**Task:**
Take each line of the records below that contains the string "binder" and copy it.

================================

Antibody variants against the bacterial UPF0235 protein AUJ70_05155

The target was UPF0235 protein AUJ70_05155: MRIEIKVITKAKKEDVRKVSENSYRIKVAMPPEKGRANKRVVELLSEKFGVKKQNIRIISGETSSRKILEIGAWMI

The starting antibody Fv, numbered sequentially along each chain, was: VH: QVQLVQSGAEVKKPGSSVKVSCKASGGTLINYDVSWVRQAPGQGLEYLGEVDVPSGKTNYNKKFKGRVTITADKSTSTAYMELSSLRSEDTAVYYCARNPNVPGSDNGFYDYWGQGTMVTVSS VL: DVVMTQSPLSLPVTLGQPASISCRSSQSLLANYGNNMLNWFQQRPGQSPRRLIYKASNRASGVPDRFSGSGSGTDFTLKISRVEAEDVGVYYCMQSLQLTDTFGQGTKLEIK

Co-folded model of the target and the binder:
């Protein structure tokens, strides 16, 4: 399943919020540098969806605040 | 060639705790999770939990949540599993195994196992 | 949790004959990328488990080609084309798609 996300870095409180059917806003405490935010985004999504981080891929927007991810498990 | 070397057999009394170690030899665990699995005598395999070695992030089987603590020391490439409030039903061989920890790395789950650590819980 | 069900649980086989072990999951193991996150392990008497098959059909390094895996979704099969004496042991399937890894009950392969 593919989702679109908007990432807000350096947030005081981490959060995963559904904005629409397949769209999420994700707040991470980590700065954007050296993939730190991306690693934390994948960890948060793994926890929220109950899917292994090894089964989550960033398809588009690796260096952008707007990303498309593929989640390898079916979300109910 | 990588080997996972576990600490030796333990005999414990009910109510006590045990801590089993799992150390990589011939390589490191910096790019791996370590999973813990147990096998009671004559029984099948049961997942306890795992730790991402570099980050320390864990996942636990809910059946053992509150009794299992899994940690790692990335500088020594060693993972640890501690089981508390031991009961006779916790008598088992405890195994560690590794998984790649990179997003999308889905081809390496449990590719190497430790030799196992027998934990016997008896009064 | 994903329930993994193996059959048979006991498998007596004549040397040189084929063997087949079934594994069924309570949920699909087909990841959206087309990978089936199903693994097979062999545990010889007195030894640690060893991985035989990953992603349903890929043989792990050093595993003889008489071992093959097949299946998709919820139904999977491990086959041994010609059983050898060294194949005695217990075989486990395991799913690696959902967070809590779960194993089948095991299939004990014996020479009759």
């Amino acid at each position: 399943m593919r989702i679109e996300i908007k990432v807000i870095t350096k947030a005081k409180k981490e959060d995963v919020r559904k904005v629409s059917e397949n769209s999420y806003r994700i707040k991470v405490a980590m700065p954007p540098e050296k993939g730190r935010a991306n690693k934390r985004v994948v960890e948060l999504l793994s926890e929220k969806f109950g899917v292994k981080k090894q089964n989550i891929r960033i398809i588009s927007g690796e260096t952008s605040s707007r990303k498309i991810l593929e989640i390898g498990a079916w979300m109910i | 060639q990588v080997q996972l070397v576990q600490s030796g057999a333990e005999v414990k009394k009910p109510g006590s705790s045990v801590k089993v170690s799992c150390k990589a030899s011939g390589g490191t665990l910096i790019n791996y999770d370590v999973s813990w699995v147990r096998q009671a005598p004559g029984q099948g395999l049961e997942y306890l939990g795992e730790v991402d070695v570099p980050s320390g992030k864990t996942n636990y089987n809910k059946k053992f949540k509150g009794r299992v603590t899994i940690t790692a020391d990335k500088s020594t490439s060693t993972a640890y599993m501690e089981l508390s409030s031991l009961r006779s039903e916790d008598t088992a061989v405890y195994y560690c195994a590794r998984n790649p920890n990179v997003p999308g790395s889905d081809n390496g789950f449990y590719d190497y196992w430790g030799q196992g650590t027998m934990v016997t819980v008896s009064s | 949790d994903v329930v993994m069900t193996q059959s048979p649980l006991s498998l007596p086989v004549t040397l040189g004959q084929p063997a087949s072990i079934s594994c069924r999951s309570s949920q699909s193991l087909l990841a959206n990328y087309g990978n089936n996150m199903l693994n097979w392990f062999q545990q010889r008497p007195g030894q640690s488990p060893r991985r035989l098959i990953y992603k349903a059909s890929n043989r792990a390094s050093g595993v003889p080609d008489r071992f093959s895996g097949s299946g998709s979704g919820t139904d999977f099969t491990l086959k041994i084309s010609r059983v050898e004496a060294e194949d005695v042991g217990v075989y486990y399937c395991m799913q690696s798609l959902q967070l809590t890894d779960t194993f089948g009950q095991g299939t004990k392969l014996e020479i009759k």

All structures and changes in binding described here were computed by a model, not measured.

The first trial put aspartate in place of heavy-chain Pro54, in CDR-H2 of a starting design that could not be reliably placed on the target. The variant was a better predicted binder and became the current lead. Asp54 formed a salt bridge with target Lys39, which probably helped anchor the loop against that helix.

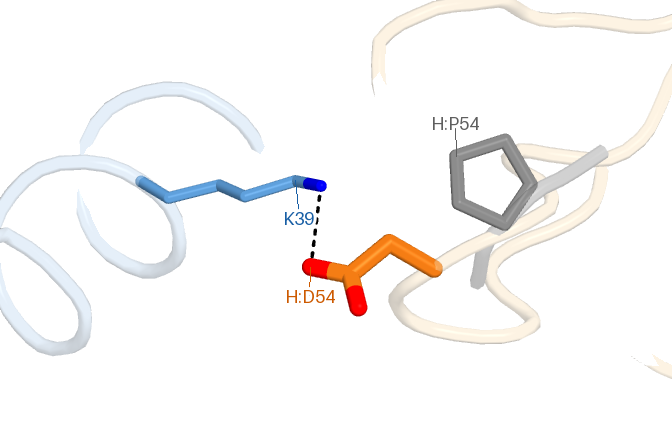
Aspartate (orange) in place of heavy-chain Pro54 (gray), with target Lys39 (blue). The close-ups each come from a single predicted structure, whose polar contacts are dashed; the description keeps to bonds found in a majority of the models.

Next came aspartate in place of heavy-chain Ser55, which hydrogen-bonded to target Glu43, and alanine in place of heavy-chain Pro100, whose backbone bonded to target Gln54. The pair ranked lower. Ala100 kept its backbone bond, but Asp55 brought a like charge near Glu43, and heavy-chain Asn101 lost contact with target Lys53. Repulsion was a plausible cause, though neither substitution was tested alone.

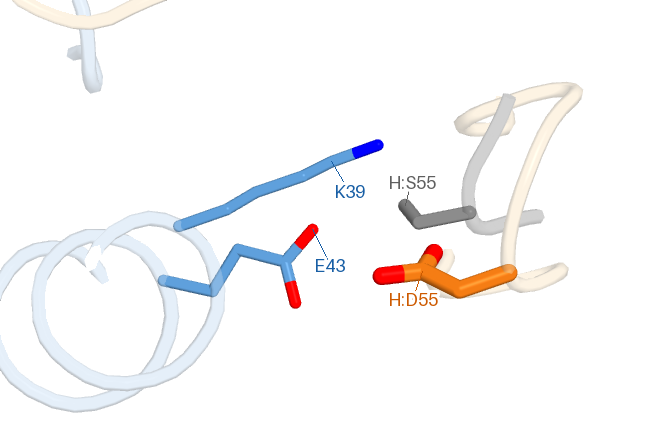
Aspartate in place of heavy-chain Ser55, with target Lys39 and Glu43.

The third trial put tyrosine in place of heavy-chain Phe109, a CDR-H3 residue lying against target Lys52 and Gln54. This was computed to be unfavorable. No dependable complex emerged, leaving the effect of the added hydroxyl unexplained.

================================

**Expected output:**
Co-folded model of the target and the binder:
The first trial put aspartate in place of heavy-chain Pro54, in CDR-H2 of a starting design that could not be reliably placed on the target. The variant was a better predicted binder and became the current lead. Asp54 formed a salt bridge with target Lys39, which probably helped anchor the loop against that helix.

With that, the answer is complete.